Es tentador pensar que entonces los niños “son más libres” o “lo hacen mejor”. Los niños son libres de las limitaciones sociales que aun no aprenden, pero no son más libres que nosotros en un sentido existencial. El punto central aquí, es la consciencia. Nosotros sí vemos la zarzamora, ya vivimos los rasguños, las heridas, tenemos las cicatrices, y con todo  eso decidimos, más o menos conscientes, caminar adelante. Tiene que ver con que también hemos disfrutado de sus dulces frutos.

El terreno de la meditación es la zarzamora.

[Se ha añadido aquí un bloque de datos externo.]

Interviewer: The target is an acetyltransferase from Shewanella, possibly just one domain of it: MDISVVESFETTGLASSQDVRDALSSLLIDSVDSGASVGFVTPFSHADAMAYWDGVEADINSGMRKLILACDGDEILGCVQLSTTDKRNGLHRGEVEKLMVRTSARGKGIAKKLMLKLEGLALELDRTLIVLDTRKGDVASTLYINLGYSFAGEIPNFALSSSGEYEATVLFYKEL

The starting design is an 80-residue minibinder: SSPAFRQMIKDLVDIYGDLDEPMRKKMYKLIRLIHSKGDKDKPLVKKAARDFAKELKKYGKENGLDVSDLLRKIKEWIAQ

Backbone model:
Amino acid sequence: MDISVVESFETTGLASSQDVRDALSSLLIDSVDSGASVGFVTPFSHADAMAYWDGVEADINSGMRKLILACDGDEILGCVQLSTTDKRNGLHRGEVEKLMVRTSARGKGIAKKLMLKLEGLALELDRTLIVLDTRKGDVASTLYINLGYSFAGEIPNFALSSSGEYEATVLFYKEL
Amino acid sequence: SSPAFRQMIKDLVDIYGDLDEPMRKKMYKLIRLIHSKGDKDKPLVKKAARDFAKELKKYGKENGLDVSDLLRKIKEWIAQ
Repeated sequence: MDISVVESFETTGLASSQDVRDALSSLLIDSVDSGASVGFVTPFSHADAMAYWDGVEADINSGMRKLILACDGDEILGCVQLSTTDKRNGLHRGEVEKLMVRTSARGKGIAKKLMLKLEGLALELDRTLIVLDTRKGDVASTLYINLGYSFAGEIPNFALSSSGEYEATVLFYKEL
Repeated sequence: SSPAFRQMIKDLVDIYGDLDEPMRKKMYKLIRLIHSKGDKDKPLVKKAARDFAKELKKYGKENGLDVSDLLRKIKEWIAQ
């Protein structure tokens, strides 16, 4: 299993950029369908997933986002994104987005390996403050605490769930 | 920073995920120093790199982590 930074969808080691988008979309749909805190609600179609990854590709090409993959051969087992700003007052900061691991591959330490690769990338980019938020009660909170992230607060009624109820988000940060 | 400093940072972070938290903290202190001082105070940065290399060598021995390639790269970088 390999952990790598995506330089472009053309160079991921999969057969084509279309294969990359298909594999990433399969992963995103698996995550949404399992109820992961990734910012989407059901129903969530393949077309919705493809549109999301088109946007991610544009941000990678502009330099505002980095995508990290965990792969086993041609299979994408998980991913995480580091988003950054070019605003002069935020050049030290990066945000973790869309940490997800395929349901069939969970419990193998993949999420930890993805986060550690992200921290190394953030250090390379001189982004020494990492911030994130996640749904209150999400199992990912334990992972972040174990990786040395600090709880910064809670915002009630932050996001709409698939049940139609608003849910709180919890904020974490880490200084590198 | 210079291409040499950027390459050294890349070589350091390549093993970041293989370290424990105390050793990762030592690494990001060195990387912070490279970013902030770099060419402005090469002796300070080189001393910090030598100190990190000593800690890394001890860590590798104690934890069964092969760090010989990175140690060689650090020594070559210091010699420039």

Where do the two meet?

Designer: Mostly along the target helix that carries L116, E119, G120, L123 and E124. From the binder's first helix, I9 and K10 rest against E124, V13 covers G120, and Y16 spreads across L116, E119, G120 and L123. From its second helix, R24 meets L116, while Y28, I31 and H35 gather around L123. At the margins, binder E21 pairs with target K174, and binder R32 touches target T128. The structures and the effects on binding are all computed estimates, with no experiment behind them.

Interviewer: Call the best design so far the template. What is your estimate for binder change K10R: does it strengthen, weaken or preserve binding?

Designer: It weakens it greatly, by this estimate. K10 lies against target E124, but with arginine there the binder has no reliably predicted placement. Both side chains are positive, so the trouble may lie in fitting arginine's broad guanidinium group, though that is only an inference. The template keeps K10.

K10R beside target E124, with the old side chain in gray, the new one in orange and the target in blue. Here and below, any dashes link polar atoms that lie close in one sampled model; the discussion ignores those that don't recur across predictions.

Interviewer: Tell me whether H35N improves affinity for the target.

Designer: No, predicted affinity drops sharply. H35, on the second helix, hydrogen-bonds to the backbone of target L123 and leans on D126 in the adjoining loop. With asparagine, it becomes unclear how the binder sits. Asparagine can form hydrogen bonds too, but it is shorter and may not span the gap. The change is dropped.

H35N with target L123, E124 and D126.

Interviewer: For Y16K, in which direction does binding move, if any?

La zarzamora es nuestra vida, nuestra humanidad personal, con sus espinas y sus frutos. Los niños viven en la inocencia y recorren sus posibilidades jugando y corriendo sin miedo, mientras que nosotros hemos ganado consciencia del dolor y el peligro, y eso a veces  nos inmoviliza y nos llena de fantasías deseables e indeseables con respecto a nosotros mismos y el mundo.

La meditación es volver a encontrar el sendero, el mismo en el que jugabas en tu infancia, y recorrerlo conscientemente, para aprender a verlo tal como es. Para encontrarte nuevamente con las mismas espinas, pero desde una perspectiva diferente, más amplia, y desde una emoción diferente: la serenidad.